Friday, January 01, 2010

Design Thinking and your Personal Finance

Ok, 2010 is going to be a new year. One of the things we're going to see this year is that this blog will have more regular updates. Because I read about 3-4 non-fiction books a week, a short article trying to apply the new concepts I picked up will be enough to keep you guys occupied for the year.

Let's start 2010 with something on design thinking.

Design thinking for business by Roger Martin is a nice work on rethinking about businesses and validates the importance of intuition and patience in product and business model design.

http://www.amazon.com/Design-Business-Thinking-Competitive-Advantage/dp/1422177807/ref=sr_1_1?ie=UTF8&s=books&qid=1262315101&sr=8-1

The most important in this book for is the concept of a knowledge funnel.

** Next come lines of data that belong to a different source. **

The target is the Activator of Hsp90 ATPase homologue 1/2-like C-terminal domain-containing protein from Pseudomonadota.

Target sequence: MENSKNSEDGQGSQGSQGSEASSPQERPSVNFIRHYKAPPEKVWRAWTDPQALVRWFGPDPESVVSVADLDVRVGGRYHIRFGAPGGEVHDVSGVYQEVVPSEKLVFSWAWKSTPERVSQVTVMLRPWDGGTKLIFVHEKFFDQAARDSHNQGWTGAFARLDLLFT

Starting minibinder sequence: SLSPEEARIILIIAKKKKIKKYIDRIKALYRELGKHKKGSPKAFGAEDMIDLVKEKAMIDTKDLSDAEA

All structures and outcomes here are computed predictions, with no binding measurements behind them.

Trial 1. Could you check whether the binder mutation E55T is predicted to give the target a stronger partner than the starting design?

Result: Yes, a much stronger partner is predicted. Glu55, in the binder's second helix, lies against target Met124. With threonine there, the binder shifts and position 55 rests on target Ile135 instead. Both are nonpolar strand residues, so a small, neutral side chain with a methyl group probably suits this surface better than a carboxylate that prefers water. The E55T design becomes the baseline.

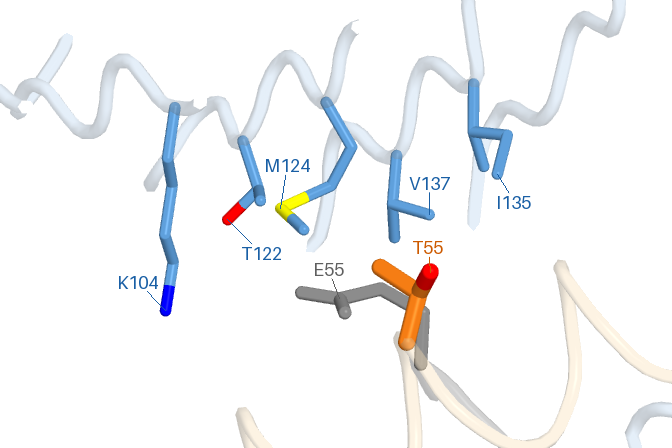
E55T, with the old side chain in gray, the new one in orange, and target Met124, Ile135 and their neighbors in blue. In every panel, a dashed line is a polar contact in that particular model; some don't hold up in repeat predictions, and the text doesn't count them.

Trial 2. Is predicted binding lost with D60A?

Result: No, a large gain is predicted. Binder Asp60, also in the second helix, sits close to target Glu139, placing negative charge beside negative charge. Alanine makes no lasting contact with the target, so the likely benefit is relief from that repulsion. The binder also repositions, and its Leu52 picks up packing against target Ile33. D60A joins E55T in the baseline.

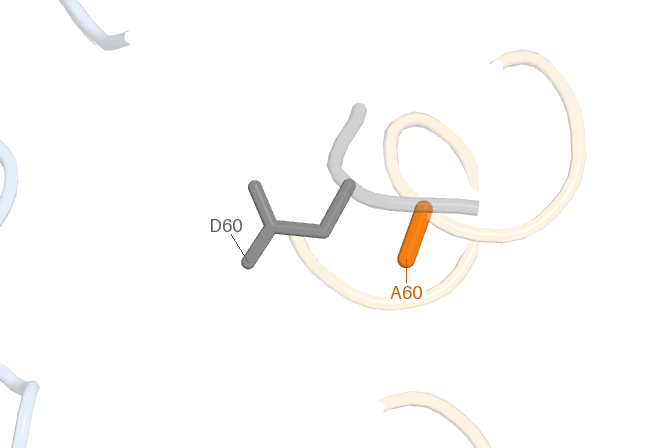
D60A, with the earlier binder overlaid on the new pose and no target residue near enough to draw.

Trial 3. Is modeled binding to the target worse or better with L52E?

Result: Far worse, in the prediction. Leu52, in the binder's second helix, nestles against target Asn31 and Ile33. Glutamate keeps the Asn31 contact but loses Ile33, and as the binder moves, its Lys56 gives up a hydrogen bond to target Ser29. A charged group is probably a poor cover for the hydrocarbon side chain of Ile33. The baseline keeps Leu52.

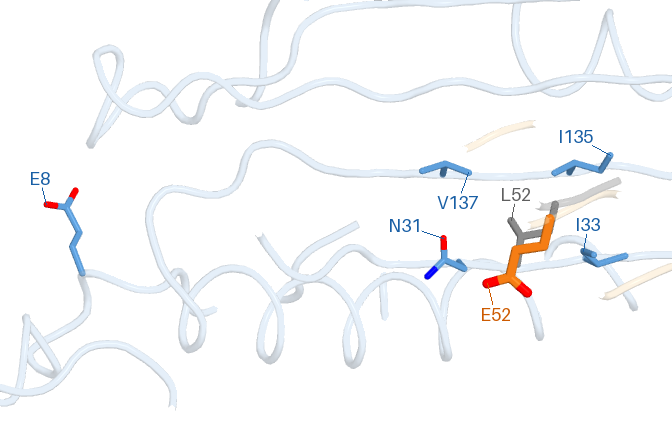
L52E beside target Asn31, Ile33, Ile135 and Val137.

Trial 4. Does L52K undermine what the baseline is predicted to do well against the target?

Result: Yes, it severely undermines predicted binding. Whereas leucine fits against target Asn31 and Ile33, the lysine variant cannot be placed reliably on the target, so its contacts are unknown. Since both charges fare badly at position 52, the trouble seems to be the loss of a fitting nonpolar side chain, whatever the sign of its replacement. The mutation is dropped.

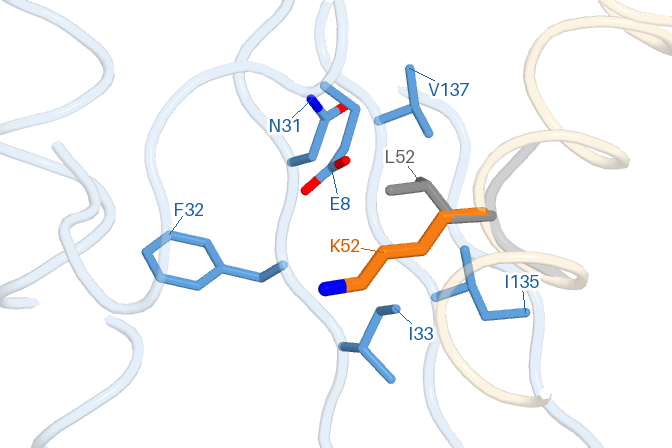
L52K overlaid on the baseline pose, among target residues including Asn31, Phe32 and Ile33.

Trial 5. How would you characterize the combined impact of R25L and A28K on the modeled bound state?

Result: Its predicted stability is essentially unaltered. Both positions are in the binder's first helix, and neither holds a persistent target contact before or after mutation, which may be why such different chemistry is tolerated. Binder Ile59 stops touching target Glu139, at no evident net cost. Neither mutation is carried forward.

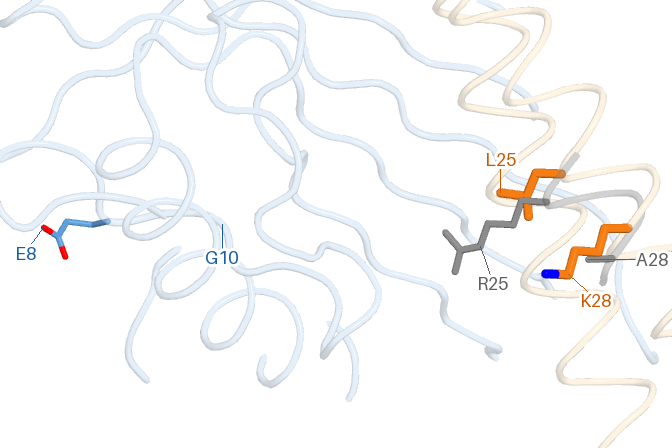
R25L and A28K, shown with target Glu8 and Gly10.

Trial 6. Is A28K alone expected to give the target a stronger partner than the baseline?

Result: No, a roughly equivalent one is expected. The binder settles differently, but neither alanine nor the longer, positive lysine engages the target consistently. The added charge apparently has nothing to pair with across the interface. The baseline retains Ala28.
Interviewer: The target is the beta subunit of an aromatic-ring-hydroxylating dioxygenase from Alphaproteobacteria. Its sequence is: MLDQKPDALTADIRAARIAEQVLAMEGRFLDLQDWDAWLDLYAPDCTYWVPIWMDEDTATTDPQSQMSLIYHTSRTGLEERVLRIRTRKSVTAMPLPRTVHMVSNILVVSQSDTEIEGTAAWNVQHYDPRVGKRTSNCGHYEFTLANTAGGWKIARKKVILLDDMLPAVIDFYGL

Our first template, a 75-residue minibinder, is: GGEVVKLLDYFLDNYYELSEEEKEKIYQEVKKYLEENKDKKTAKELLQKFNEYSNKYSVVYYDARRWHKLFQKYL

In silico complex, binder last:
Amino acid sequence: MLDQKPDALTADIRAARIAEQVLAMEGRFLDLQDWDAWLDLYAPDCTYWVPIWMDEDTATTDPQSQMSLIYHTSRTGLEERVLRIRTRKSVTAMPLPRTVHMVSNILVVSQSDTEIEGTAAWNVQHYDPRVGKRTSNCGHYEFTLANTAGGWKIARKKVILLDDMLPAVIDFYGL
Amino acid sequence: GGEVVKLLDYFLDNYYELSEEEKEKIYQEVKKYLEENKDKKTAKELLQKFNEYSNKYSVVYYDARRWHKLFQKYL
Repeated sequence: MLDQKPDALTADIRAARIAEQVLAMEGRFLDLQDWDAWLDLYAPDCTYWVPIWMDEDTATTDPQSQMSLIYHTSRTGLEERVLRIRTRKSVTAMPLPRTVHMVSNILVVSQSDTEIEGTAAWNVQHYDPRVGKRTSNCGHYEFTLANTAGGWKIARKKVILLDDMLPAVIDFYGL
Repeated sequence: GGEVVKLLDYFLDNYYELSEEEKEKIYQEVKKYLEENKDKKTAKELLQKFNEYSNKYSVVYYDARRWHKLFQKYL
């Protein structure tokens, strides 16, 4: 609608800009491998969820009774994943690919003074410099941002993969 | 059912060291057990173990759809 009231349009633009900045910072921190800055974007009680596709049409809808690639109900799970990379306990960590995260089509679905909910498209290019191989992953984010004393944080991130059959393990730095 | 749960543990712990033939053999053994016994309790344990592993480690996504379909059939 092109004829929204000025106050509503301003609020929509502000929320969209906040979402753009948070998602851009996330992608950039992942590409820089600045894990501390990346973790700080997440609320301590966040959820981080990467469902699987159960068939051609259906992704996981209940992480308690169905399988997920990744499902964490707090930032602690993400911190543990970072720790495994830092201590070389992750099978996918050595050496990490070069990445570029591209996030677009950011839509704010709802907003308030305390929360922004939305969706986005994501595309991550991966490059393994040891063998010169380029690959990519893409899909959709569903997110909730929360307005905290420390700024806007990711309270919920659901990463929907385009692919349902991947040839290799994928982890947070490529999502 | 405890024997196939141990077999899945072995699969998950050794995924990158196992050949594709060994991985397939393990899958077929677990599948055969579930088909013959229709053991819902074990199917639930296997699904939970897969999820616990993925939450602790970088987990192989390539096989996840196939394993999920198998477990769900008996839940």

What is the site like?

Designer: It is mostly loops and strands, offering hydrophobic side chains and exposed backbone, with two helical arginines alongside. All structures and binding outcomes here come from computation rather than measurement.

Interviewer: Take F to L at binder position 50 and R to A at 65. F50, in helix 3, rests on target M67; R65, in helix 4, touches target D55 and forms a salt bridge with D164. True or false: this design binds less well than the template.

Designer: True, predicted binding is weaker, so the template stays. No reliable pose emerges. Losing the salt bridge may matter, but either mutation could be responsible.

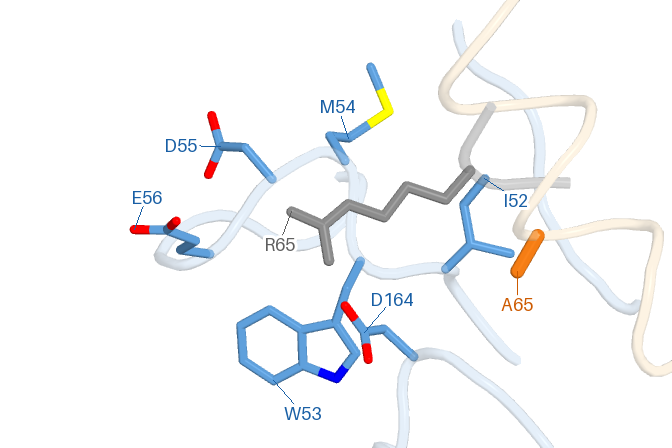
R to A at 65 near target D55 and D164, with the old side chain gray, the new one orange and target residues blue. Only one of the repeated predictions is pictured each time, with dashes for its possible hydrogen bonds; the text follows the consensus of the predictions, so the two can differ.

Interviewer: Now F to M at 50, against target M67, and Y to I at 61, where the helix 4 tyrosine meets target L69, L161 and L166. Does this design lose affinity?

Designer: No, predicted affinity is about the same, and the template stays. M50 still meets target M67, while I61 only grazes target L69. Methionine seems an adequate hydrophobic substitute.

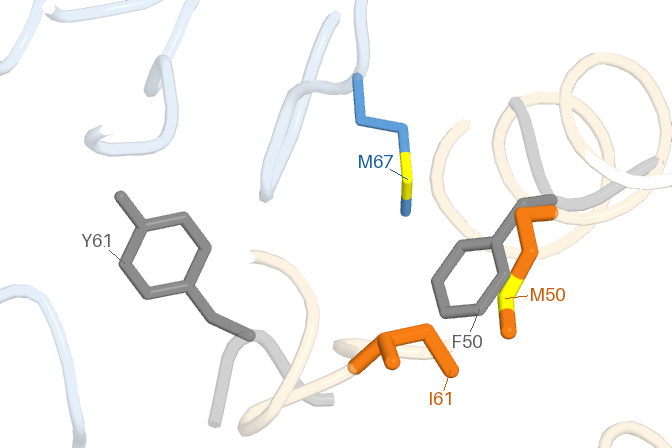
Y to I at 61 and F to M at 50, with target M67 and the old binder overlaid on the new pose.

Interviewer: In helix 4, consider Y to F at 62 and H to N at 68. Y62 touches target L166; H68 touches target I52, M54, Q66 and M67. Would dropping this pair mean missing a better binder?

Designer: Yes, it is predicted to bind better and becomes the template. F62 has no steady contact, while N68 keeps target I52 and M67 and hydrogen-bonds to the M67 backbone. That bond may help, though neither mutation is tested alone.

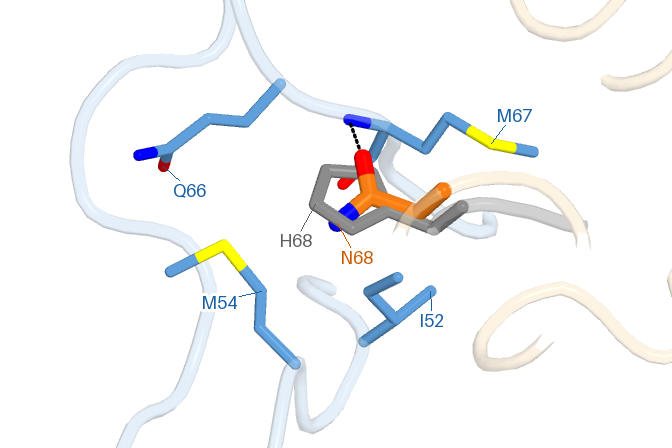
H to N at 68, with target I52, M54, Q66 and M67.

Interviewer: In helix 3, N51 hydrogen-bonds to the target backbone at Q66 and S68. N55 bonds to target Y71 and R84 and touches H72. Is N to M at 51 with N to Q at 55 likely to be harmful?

Knowledge always begins as a mystery to all of us. Then scientists and artists will attempt to convert these mysteries into heuristics or rules of thumb, which defines some patterns behind these mysteries. This process requires a lot of guesswork and can be very expensive to perform. Once a steady set of heuristics arise to define the mystery, engineers and accountants will attempt to turn these heuristics into algorithms. This process unlocks tremendous value and profit, but once an algorithm is built, competitive advantage is lost as algorithms run with reliable results.

The book acknowledges that many old business models run on reliability, which is to turn heuristics into algorithms but do not have an emphasis on validity, which is to craft heuristics from the mysteries around us.

The primary value of this book refines my own personal philosophy about seeking good work in the corporate world. I always encourage readers to seek jobs as symbolic analysts and move away from skills involving technique towards interpretation. The last thing you want to do is to stick around to invoke standard operating procedures everyday instead of crafting them for a living.

Maximal profits in this working world will be concentrated in two kinds of workers.

a) Symbolic analysts who have the power to convert heuristics into a reliable algorithm. This may employ Six Sigma, PMI to meet business results.
b) Designers and economists who predict the future by making guesses about how the future will be shaped and designing new models and products creating new markets altogether.

The next important value is that in the financial world, a lot of energy is spent coming up with new algorithms to consistently make money which eventually fail as markets gain a whole new level of efficiency. Finance is a special playground where there will always be mysteries and a good working heuristic and algorithm cannot be sustainable for too long. Just look at all the books on high frequency trading and hedge funds today.

A good investor thus, will always be trying to interpret the wisdom of financial markets with well crafted hypotheses, transforming them into an investment plan and then employing the feedback to understand the market wisdom further.

An investor is never infallible. An investor is an artist, scientist, engineer and accountant all rolled into one and he will still lose money to the markets every now and then.